他立刻又从垂头到昂头,很知道配合地凑了上来。
“其实呢,我在晚上——喜欢睡觉。”
话音落我跃身,上床,倒头便睡。
当然还是可以观察着他——愣了片刻;垂首片刻;背起手在房里打转片刻;回到桌边坐下来就死盯着我几个片刻;又是垂首片刻;再喝茶叹气外加自语又几个片刻;终于,在自语中自我催眠了。
我掠身下床,看着开始流出口水的他,自然是只有将他放到床上去流口水——小孩子在晚上,也是喜欢睡觉的吧。
然后我拿起剑,带上了房门。
我在晚上没有秘密,但是却有一件必须要做的事情——练剑。
我走进庭院一处空寂的地方,开始练剑。
不会是以剑舞落花——我是杀手,我要练习的,是拔剑。
只是拔剑——更快,更准,更有效的拔剑。
杀手的剑法。
快,对于杀手来说,无疑是最有用的方法。
杏花疏影,流月无声,我凝神于视线间莫名的一点,左手扣紧剑鞘,右手——转腕,抽剑,刺。
捕捉手腕转动的细微变化;手指握住剑柄时的触觉;抽离的速度;刺过空气破裂的震荡——全部的,一一都要汇入心神。
要像碰触痛楚肌肉便会自动收缩一样,我要将拔剑化为我的神经,化成我自身的触动,不只在想要时,而是在每一个必要时,我的剑,就会触动——一触即发。
杀手的命,在于剑动。
我的触动,就是我的命。
一瓣杏花飘然落下,我拔剑,刺。
杏花依旧顺风落地,我的刺,没有影响它。
——甚至,连空气,都未多震动。
我已经逐渐掌握我的“触动”了。
回鞘,在声音都来不及震响时再拔剑。
拔剑,回鞘。
拔剑,回鞘。
……
当我回房时,夜早已深。其实应该再多练一阵子的,只是不知道为什么最近好像是变懒了,我也想睡了。
看着这个睡成大字型的小子,还穿着夜行衣呢。你知不知道杀手已经练了一夜的剑了。我摇头,这小子当然是连杀手会去练习拔剑都不知道的。
——其实不知道也是蛮好的,有些人,就必须要知道。
我拉好被子。
——大少爷小子,每晚都有人给你盖被子,是非常非常之好的啊!
四
已到杭州,离姑苏不远了。
江南好,风景旧曾谙。
日出江花红胜火,
春来江水绿如蓝。
能不忆江南。
——能不忆江南。钱塘自古繁华,烟柳画桥,绿水人家;一碧西湖水,百年歌舞醉,眼前已是大好江南了。

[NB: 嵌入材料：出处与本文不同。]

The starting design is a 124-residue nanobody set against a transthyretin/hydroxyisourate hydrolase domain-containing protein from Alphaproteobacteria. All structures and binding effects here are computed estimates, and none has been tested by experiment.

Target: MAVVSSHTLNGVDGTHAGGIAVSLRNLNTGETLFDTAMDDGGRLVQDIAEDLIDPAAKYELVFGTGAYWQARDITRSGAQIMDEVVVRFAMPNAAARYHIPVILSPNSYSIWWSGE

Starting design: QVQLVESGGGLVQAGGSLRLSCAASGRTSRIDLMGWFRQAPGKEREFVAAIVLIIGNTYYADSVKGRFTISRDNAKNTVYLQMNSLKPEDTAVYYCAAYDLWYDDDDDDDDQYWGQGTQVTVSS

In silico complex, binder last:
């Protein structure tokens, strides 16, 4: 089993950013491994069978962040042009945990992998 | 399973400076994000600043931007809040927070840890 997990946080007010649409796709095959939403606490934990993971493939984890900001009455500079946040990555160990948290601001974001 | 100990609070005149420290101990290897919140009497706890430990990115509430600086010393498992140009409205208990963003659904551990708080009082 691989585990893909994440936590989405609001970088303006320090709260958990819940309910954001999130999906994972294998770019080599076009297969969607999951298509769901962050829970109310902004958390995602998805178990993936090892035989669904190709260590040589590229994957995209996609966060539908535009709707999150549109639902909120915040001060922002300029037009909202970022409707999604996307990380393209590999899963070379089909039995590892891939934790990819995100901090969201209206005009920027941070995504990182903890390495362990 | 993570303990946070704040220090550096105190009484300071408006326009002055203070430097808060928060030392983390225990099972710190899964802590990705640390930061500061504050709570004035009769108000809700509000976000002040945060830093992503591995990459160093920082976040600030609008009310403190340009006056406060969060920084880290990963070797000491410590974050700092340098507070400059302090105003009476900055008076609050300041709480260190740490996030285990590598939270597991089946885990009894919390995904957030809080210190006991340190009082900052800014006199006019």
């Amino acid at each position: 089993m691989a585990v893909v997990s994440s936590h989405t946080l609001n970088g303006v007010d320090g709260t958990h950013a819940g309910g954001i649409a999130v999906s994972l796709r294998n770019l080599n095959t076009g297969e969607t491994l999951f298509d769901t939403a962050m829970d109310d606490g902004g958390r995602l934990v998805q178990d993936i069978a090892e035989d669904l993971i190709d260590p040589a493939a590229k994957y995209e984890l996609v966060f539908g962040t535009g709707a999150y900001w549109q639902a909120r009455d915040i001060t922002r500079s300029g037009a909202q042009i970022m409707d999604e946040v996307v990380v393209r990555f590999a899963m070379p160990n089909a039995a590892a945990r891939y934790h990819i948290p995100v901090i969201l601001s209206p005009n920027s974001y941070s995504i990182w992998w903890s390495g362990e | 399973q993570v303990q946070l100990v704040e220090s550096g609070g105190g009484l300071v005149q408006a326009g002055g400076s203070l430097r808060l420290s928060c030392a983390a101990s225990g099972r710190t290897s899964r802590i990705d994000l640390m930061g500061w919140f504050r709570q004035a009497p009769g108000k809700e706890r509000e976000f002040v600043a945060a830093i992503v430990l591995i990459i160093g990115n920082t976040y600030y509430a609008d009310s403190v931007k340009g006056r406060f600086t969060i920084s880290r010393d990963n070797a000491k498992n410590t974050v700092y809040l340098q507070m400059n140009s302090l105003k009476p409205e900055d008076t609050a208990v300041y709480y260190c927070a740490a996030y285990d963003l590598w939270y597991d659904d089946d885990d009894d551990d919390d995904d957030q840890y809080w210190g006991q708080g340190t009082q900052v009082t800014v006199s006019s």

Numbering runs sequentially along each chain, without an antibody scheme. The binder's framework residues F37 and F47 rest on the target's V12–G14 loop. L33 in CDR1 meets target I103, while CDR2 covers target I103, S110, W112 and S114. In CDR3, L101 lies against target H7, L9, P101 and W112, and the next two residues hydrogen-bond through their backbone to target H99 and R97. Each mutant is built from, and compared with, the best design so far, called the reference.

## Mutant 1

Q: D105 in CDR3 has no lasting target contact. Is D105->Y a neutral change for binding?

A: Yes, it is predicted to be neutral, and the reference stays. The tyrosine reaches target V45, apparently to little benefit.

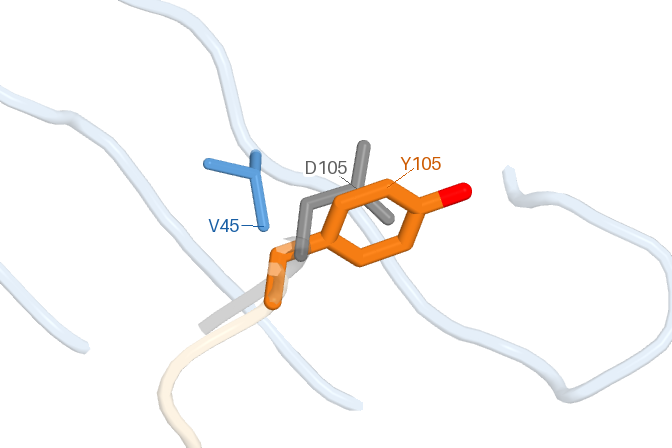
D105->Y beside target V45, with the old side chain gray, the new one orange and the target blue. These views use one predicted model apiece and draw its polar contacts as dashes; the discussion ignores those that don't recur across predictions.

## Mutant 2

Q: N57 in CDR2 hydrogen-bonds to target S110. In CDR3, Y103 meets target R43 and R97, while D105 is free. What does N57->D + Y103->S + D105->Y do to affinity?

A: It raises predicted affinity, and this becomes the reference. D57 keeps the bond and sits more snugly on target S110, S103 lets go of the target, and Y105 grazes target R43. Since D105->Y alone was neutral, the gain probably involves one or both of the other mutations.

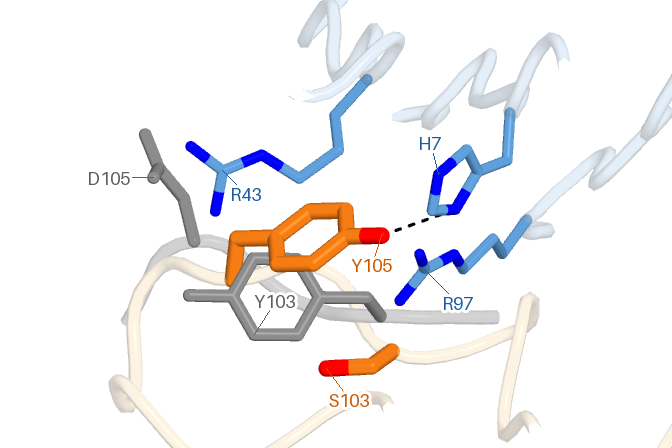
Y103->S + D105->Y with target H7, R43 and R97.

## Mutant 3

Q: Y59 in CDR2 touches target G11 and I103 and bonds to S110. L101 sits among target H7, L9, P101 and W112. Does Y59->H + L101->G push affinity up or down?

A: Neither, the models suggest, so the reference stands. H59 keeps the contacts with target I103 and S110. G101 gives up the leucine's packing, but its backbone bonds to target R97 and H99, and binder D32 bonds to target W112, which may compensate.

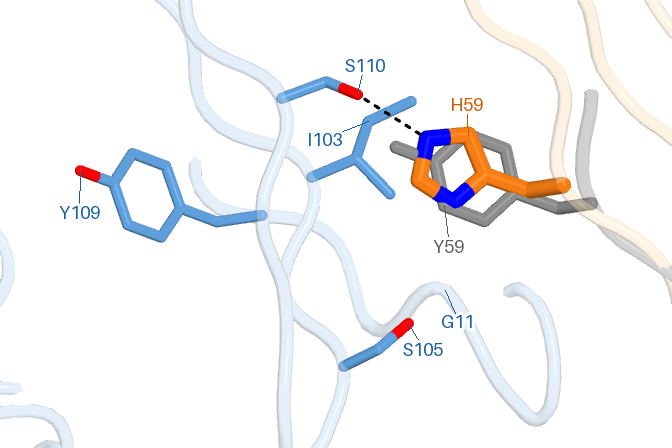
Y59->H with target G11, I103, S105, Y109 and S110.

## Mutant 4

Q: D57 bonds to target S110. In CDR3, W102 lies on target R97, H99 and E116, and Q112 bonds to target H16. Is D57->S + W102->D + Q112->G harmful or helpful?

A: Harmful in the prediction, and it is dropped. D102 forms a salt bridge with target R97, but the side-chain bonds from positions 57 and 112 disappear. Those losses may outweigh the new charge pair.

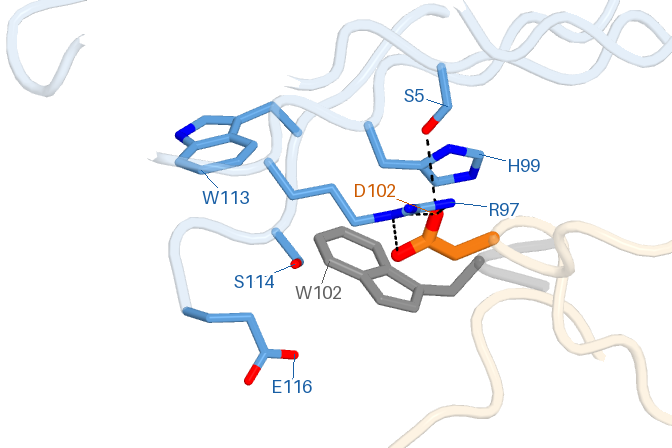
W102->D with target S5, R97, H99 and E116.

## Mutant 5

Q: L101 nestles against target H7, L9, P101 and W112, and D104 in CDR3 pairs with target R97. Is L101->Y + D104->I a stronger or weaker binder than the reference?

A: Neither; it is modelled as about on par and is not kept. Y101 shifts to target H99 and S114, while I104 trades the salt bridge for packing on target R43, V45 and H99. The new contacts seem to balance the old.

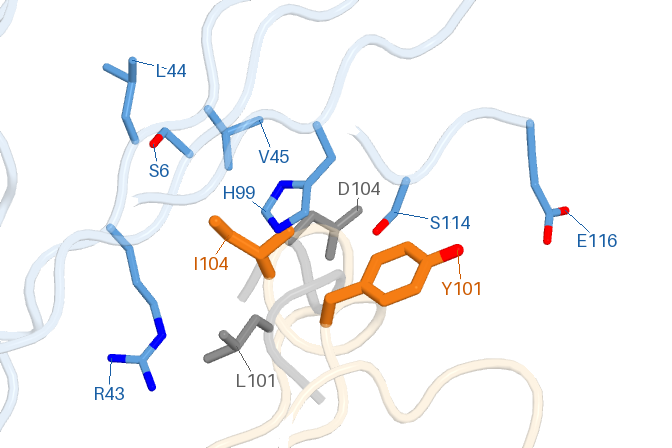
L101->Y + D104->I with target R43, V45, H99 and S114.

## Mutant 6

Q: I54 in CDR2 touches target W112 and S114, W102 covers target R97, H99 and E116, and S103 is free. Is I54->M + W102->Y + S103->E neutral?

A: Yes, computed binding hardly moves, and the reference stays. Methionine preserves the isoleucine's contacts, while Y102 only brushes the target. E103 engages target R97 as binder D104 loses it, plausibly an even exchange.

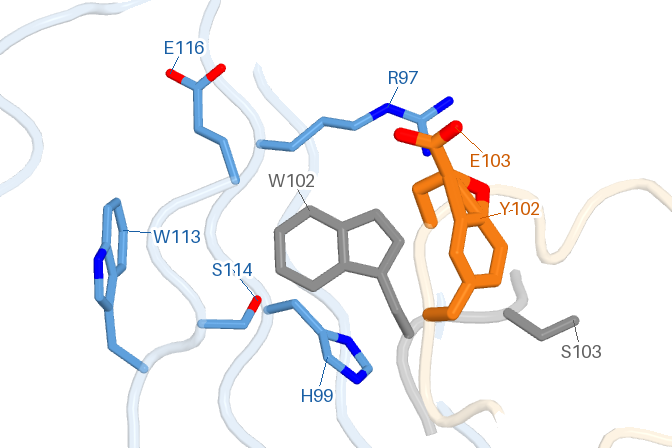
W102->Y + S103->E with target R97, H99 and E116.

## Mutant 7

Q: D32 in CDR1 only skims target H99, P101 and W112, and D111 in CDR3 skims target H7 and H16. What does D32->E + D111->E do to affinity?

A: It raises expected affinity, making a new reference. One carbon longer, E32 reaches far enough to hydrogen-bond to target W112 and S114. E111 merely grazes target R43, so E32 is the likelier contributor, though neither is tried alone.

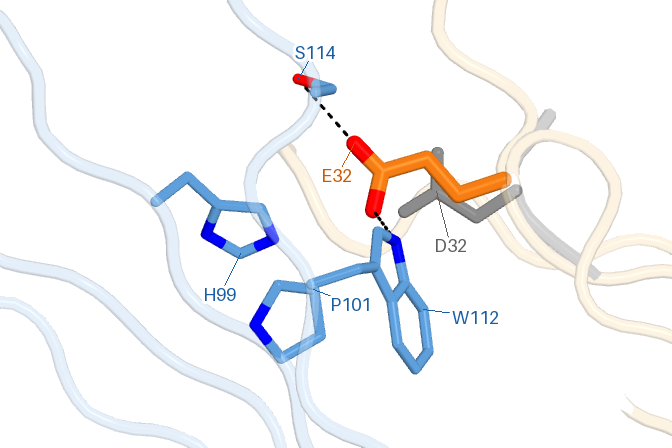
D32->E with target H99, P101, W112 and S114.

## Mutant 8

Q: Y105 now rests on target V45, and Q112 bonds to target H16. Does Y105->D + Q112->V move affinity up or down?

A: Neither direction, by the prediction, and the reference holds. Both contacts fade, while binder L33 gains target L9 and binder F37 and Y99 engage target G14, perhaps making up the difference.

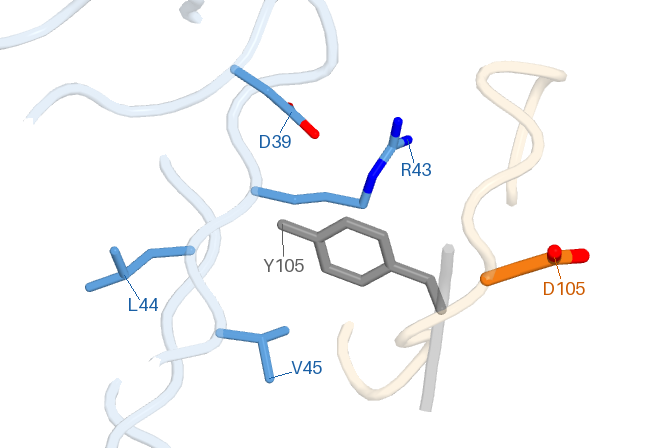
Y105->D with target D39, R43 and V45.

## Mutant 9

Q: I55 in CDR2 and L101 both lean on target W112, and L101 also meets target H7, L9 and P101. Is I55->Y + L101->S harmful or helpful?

“江南最惧杀手魂。”他又是一副知道的样子,“江南,有你的相思。”
相思么?心念一动,一股别样的情绪微微漾了上来,真的有点想念了。
我浅浅一笑:“我想在杭州多留一天。”
“我知道,我知道的。嘿嘿……”
江南,是个好地方。我的心也悠闲了起来。——虽然这小子笑得很难看。
这一天,已过了大半。
“暮,你怎么还不动啊?”看来他又有大行动。
我表示不理解。
“你的相思!相思啦!”
“相思……”
“你?你是不是嫌小孩碍事?哎,暮,你何必呢,其实我都知道了。”他拍我的肩膀。
“你,又知道什么了?”
“我早就跟店小二打听清楚了。”评书又开始了,“倚霞轩的烟萝姑娘,清歌飘渺,一笑可解千愁;烟水阁的眉抚姑娘,眉心一点红痔,一舞名动江湖。”
“……”
“可最厉害的,是西月舫的幽柔!听说她总是清幽而又多愁的,如烟似雾,眉毛一皱,就可以让人飞了魂。她诗画双绝,是今年的花魁。